Peggy admitted she was ready for bed, but she refused the invitation with all her old acrimony. "I'll bet the mattress is almost as thin as the towels. The old lady didn't exactly knock herself out furnishing this place, did she?"
"It's adequate. Are you sure you don't want company? I'll stay with you if you like."
"The only company I want is this genealogy." Peggy tucked it and the notes she had made into her bag. "Don't get sentimental and mushy, Karen, I don't need a shoulder to cry on. You needn't pick me up tomorrow. I know how to find the place now. Suppose I get here about nine? I'll bring doughnuts or something equally unhealthy. We'll finish planning our campaign, and then drive out to have a look at the house. Do you suppose your friend Cameron will be working there tomorrow?"
"Probably." Karen located her keys and opened the doo
r. "Watch the steps, they're steep. Why do you want to see the house? I told you—"
"I am not questioning your data," Peggy said, determinedly patient. "I just want to see the damned place, okay?"
"Okay, okay." Karen unlocked the trunk and put the briefcase inside.
"Cautious little creature, aren't you?" Peggy said. "Do you haul that manuscript with you everywhere you go?"
"Yes, I do. There's no safe hiding place in the apartment. It wouldn't take much strength to force the door."
"That was not a criticism, just a simple question." Peggy settled herself with a grunt and reached for the seat belt. "I have to admit I keep losing sight of how valuable the damned thing is. Not in monetary terms but—"
"I wouldn't lose sight of the monetary terms," Karen said grimly. "How much do you suppose Bill would pay for a copy?"
"Please don't say things like that," Peggy pleaded. "The idea opens up too many horrible possibilities. Bill's not the only one who would pay for a copy, you know. You shouldn't have called him a son of a bitch."
"He is a son of a bitch."
"Who knows?" Peggy murmured. "Life is full of surprises. That is what makes it so interesting."
Cameron was descending a long ladder when they caught sight of him. Karen deduced he had been painting the shutters or woodwork of an upper window, and had left off when he heard the car.

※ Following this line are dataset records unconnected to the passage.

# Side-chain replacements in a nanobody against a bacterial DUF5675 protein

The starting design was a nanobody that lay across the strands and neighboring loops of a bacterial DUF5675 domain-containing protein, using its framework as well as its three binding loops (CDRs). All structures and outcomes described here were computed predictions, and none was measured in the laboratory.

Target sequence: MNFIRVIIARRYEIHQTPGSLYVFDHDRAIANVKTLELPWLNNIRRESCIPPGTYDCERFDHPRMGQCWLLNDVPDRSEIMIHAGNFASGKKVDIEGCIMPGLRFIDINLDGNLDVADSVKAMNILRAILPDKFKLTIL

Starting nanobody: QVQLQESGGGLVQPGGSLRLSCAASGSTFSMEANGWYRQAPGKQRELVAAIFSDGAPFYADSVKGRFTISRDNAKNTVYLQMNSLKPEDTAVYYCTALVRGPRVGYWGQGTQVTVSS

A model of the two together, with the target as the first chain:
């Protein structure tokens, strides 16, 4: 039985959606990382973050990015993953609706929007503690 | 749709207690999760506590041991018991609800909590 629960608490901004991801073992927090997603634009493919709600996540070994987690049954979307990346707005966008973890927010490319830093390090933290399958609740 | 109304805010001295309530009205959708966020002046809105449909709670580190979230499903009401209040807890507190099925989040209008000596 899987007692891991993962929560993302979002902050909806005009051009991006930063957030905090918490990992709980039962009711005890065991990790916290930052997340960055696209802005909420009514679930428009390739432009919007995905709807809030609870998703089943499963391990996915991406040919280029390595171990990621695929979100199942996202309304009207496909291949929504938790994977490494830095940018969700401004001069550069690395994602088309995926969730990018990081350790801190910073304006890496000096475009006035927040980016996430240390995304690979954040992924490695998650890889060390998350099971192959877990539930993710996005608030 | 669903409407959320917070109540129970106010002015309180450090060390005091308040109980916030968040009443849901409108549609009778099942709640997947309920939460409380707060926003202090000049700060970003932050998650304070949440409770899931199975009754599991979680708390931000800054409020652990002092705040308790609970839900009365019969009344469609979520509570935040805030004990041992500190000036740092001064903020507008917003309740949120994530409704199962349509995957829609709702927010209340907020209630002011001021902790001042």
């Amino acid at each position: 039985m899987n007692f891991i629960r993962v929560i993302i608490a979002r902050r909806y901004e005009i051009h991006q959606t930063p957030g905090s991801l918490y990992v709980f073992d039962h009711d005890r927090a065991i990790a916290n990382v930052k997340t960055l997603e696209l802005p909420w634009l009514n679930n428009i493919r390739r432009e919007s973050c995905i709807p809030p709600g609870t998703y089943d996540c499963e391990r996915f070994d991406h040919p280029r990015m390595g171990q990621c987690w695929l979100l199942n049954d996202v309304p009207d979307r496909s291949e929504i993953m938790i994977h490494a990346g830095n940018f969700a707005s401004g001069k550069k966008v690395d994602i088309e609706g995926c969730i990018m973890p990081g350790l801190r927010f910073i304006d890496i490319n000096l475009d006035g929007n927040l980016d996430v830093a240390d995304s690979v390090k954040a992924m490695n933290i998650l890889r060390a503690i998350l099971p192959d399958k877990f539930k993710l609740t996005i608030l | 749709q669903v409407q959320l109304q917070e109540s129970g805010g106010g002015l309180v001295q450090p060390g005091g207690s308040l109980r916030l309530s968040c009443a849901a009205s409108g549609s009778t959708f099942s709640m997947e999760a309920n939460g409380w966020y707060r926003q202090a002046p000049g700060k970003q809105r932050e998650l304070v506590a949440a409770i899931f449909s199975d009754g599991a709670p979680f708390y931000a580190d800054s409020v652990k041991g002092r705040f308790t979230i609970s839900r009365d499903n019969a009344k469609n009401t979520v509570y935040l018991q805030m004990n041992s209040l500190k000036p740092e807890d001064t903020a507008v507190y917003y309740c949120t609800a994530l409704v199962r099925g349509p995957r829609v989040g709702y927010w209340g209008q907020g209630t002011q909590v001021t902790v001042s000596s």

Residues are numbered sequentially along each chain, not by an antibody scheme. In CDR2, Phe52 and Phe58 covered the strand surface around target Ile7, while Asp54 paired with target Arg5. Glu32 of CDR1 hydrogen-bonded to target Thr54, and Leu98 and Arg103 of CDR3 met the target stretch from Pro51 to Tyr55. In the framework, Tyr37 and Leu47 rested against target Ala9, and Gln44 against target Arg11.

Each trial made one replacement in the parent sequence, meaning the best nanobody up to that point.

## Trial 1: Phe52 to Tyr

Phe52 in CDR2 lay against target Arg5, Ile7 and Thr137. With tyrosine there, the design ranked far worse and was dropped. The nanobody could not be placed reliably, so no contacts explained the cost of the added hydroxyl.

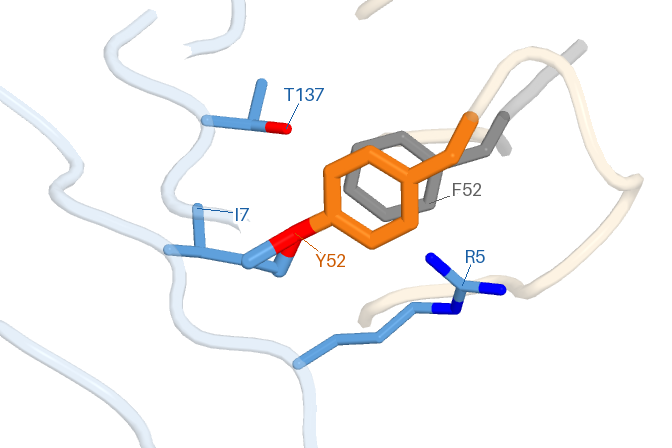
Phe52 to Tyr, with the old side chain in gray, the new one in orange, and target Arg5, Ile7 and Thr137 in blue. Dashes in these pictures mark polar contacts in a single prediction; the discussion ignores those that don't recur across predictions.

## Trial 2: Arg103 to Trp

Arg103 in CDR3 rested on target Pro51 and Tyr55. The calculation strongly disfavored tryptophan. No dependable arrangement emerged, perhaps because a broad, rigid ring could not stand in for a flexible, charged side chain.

"Who's that?" Peggy demanded, staring. "Not the prim and proper business gent we had dinner with? Wow! Who'd have thought he had such a good-looking pair of—"
"Shhh! He'll hear you."
"He can't possibly hear me. Anyhow, what's wrong with expressing admiration of a shapely body? Men do it all the time. The rest of him isn't bad, either. Except for his expression. I don't think he's happy to see us."
"Peggy, if you don't shut up ..." Karen hastily got out of the car and hailed their obviously unenthusiastic host. "Good morning. I'm sorry if we disturbed you. You remember Dr. Finneyfrock?"